Si, mi capita spesso di “sentirmi in ritardo”. Probabilmente nell’ultimo periodo un po’ meno perché credo di aver riconosciuto anche un punto molto importante (si tratta di una sensazione comprensibile ma, allo stesso tempo, inutile e deleteria) ovvero che ognuno fa un proprio percorso e non bisogna necessariamente raggiungere degli obiettivi nello stesso momento in cui lo fanno gli altri. Non è che fare le cose più velocemente o raggiungere gli obiettivi prima di altri, ti porta a farli meglio.
Il brano Noia fotografa una quotidianità anestetizzata dal comfort. Quanto ti spaventa l’idea di restare fermo?
Tantissimo! Nel senso che il comfort sta pian piano sostituendo, nelle nostre routine, delle azioni quotidiane che probabilmente possono risultare scomode o anche noiose sotto certi aspetti, ma sono comunque azioni quasi terapeutiche oltre a essere, sotto certi aspetti, anche più divertenti. Lo stesso lavoro sta diventando sempre più noioso per come la vedo io e, di conseguenza, mi spaventa molto perché è un qualcosa che sicuramente influenza in generale la vita, soprattutto le cose che ci toccano più da vicino. Soprattutto penso che stia influenzando molto non solo il mondo lavorativo, ma anche quello della musica, quello dell’arte… Adesso è comodo ma presto sarà molto “scomodo”…
X100 mette in discussione l’idea che velocità = progresso. Qual è la cosa analogica che non vorresti perdere?
Domanda interessante! Mah… penso che si tratti di una cosa complicata perché, sotto certi aspetti, non c’è rimasto praticamente più nulla di analogico! Si può pensare ai libri, le macchinette fotografiche ma tutto quanto oramai ha la sua alternativa digitale. Quindi io ti direi i giochi, qualsiasi tipo di gioco. Io sono il primo al quale piace giocare con videogiochi e cose simili (oramai è sdoganato!) però, alcuni giochi e alcune cose credo che siano insostituibili.
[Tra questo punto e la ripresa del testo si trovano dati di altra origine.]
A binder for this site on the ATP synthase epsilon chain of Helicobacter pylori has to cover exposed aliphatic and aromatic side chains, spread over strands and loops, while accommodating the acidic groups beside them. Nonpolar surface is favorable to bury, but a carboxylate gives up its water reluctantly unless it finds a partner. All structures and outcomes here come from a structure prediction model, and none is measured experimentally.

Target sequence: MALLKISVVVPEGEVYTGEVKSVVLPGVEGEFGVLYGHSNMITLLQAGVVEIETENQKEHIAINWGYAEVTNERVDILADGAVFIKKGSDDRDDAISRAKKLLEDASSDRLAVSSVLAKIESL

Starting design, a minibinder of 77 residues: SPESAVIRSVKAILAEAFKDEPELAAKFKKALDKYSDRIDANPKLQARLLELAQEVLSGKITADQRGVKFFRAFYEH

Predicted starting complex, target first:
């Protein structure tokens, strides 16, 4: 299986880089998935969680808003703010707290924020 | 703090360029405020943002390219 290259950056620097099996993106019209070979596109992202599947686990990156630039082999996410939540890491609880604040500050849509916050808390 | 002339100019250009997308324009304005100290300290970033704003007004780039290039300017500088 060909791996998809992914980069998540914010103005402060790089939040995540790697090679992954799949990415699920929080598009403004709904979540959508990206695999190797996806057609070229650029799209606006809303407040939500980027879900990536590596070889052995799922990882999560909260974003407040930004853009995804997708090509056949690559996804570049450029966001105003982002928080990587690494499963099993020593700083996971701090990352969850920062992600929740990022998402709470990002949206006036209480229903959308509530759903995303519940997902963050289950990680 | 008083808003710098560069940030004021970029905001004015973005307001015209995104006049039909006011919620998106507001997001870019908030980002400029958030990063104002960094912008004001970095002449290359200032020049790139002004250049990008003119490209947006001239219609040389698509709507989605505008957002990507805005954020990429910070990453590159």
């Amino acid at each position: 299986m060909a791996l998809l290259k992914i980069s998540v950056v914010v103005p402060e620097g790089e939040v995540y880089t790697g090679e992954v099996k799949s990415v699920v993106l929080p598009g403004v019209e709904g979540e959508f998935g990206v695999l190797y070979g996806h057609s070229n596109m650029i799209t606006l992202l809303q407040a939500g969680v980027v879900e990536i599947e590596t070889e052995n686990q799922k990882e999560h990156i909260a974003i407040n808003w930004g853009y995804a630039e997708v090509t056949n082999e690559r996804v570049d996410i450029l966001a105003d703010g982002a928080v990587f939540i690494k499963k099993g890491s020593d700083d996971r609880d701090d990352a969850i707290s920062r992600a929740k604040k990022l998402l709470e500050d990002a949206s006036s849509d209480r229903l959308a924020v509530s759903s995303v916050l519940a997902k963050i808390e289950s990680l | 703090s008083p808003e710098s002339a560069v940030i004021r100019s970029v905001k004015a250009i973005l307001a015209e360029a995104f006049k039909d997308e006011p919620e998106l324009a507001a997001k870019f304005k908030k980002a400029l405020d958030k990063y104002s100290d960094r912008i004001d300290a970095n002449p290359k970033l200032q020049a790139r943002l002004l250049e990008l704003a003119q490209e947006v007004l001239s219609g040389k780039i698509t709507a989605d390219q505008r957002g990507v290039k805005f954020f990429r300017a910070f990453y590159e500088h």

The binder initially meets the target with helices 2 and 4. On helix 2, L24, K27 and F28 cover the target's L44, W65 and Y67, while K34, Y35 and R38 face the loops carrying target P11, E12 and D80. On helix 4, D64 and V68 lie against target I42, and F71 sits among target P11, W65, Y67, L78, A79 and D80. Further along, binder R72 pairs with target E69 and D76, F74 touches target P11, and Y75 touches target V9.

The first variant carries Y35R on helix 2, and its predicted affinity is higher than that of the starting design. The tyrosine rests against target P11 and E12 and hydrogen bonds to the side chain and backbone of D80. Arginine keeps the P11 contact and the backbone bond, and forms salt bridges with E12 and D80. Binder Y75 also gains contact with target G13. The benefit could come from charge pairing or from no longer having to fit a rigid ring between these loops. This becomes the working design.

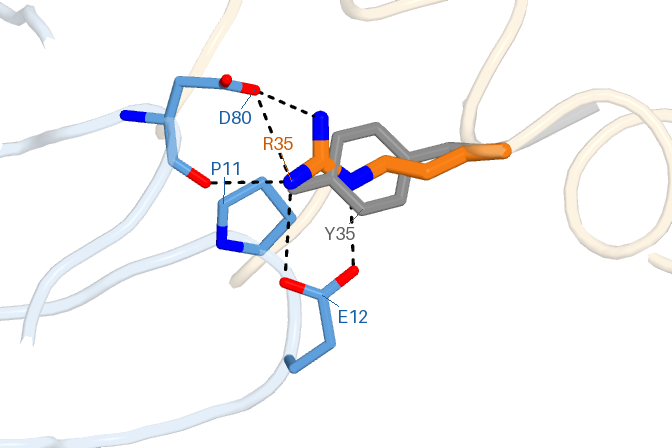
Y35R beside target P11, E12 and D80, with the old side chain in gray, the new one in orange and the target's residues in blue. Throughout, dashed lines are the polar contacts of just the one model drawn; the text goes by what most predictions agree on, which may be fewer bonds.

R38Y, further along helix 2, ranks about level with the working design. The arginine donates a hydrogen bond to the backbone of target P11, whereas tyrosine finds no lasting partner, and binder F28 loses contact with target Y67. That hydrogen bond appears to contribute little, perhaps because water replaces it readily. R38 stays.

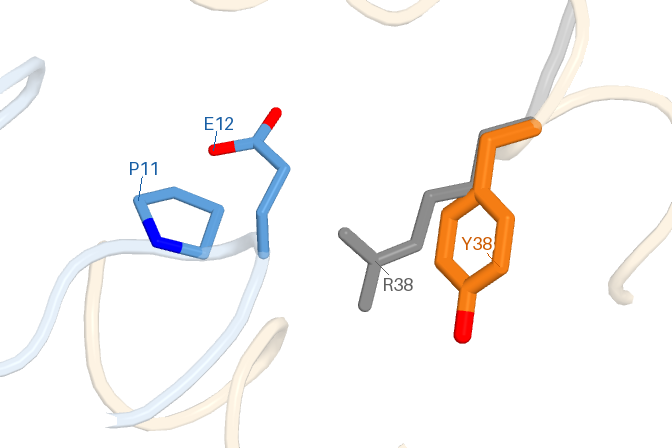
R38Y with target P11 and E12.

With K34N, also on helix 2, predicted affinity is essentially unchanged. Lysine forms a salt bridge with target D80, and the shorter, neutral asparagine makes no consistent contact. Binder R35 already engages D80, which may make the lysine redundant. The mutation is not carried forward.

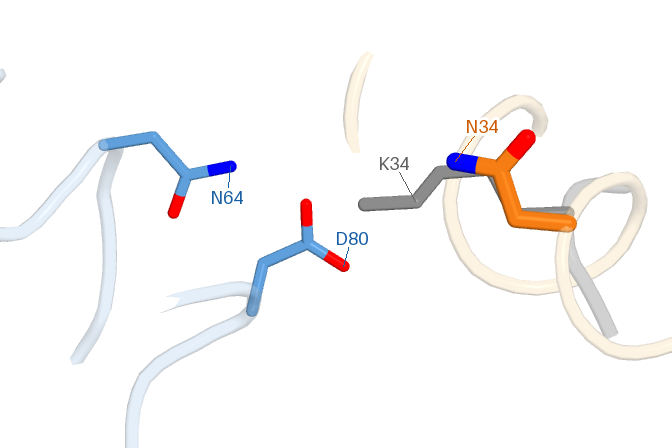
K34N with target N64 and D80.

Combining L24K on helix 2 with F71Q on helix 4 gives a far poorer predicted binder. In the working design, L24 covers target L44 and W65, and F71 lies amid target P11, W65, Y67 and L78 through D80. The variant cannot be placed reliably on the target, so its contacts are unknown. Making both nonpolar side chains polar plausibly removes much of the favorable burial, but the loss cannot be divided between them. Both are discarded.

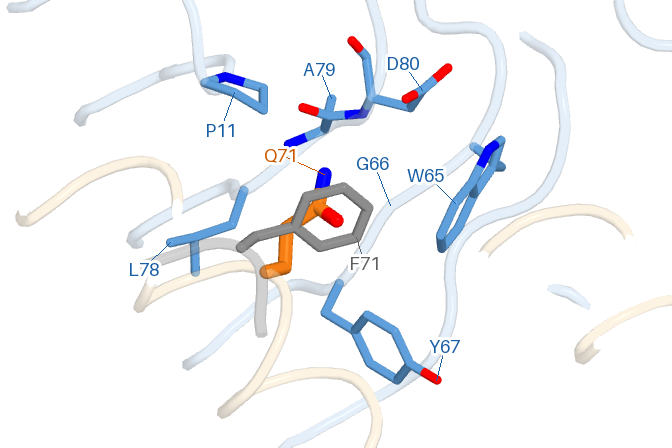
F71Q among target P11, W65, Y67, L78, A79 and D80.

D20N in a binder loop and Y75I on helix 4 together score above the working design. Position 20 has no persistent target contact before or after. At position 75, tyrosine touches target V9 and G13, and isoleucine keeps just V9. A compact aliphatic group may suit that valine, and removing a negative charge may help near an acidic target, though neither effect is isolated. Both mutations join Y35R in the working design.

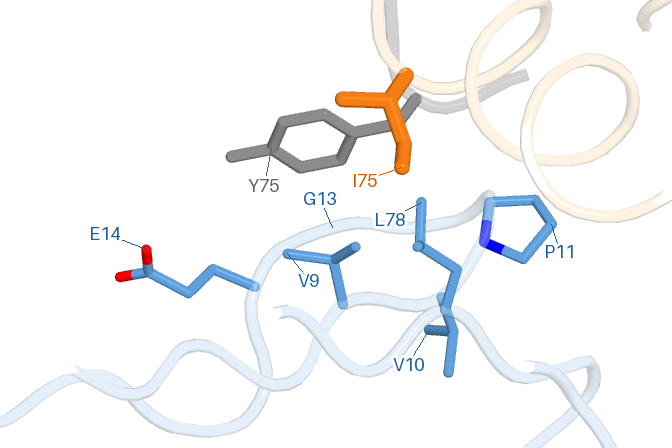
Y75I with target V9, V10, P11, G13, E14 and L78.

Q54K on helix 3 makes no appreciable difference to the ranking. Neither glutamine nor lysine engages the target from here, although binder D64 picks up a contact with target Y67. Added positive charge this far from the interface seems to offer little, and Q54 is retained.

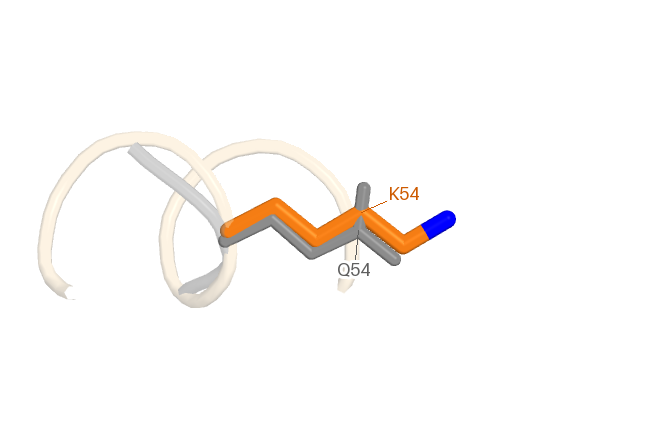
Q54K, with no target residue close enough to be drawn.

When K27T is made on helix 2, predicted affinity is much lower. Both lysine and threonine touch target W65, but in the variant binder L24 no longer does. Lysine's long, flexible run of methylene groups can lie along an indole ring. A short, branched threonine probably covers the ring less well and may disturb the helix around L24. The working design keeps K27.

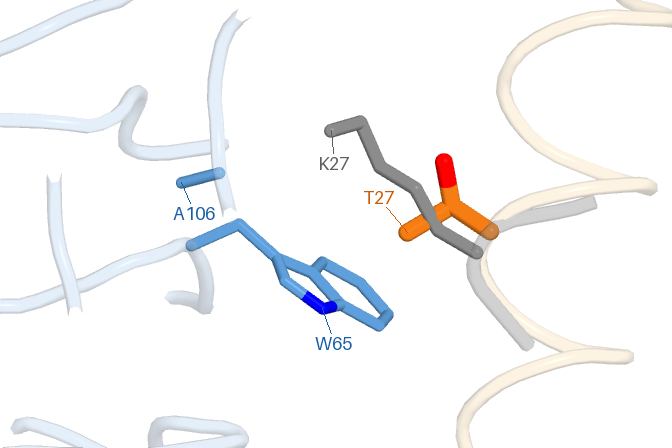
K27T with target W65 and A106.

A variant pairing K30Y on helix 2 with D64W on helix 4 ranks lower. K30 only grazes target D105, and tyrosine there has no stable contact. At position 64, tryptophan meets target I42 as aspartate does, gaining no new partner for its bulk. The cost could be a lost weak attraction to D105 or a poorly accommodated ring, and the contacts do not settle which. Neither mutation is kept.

Più che dire che prima o poi ci verranno sottratti, probabilmente, sarà qualcosa di inconsueto e sarà difficile fare. Penso ad esempio potrebbe essere più difficile organizzare un calcetto tra amici, una partita di Monopoli… tutte queste cose credo che saranno molto più complicate… ci alleneremo da soli!!
Nel suono il disco ha tante reference molto diverse tra loro: qual è quella che ti ha sorpreso di più ritrovare nel risultato finale?
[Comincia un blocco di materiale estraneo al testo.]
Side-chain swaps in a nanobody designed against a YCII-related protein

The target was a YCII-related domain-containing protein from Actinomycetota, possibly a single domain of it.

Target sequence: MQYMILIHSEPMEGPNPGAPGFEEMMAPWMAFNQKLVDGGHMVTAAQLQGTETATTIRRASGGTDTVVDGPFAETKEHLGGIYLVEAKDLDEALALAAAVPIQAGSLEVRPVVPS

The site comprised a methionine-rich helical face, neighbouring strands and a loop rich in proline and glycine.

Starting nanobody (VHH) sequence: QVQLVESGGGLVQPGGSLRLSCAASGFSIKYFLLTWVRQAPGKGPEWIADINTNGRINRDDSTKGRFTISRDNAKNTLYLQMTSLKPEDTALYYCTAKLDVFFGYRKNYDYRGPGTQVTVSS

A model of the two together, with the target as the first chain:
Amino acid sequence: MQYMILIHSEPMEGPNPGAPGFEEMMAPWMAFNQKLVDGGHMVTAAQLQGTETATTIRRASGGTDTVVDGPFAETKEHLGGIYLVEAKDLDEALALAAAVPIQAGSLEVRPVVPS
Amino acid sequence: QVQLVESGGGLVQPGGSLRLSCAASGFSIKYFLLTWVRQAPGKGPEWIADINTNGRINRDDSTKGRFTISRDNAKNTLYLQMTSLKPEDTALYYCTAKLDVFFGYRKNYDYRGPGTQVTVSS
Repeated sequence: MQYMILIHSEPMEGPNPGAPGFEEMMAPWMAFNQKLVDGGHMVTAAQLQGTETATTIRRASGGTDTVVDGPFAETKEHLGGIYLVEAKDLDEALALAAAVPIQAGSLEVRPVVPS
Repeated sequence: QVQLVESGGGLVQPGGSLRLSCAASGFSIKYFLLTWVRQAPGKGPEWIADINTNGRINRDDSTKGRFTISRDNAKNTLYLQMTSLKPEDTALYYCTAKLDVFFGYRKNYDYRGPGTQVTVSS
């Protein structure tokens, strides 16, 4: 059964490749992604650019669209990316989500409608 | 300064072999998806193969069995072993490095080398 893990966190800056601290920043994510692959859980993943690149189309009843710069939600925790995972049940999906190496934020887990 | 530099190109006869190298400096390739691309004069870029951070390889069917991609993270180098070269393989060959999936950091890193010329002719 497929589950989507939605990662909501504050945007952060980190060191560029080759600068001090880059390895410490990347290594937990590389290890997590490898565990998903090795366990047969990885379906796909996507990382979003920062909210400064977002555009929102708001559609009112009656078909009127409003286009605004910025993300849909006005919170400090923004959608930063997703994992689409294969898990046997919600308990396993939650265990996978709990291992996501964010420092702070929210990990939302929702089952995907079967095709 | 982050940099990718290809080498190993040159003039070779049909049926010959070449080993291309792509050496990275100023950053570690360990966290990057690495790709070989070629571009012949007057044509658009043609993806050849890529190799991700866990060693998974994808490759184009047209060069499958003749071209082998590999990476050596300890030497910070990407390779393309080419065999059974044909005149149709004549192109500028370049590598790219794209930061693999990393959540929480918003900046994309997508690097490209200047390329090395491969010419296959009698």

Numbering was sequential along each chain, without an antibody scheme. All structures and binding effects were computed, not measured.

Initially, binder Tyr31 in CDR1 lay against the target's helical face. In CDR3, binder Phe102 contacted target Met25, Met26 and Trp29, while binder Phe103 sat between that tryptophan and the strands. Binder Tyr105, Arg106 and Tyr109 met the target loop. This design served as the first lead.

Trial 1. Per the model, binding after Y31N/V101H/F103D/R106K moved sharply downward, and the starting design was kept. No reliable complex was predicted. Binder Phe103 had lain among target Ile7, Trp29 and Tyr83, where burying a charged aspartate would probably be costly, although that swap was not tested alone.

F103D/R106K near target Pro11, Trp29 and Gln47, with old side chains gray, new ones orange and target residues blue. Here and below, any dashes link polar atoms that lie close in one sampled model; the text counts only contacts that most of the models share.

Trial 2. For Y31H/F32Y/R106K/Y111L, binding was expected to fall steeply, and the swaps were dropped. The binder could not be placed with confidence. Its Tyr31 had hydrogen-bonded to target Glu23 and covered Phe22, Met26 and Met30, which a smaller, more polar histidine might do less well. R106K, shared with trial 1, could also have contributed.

Probabilmente “Supersonico” è l’esempio plateale di canzone che non avrei mai pensato di trovare nell’album perché è uscita nata in modo spontaneo, in maniera che nessuno se l’aspettava e credo che sia proprio l’esempio più eclatante! Credo sia shoegaze come genere: era talmente nelle mie corde nel momento in cui ho scritto il testo e l’ho cantata e talmente tanto inaspettata, che mi ha sorpreso!
Il 24 aprile presenterai Cerotti per la prima volta dal vivo. Che tipo di esperienza vuoi creare per chi verrà all’Alcazar?
Un’esperienza indimenticabile che ti faccia pensare “WOW! Ci ha lavorato davvero tanto!” A me piace far divertire le persone quindi vorrei creare un’esperienza in cui le persone si divertono, pensino sia stato piacevole e vorrebbe riviverla (augurandomi si possa rifare ma in maniera diversa!). In generale, qualcosa che colpisca e faccia capire quanto ci abbiamo lavorato io e il mio fantastico team! Tendenzialmente questo. Mi piacerebbe che qualcuno entri a caso nel locale e pensi di essere fortunato ad essere capitato all’Alcazar casualmente: mi è capitato spesso e, per questo, spero di riuscire a fare anche io lo stesso effetto su qualcuno!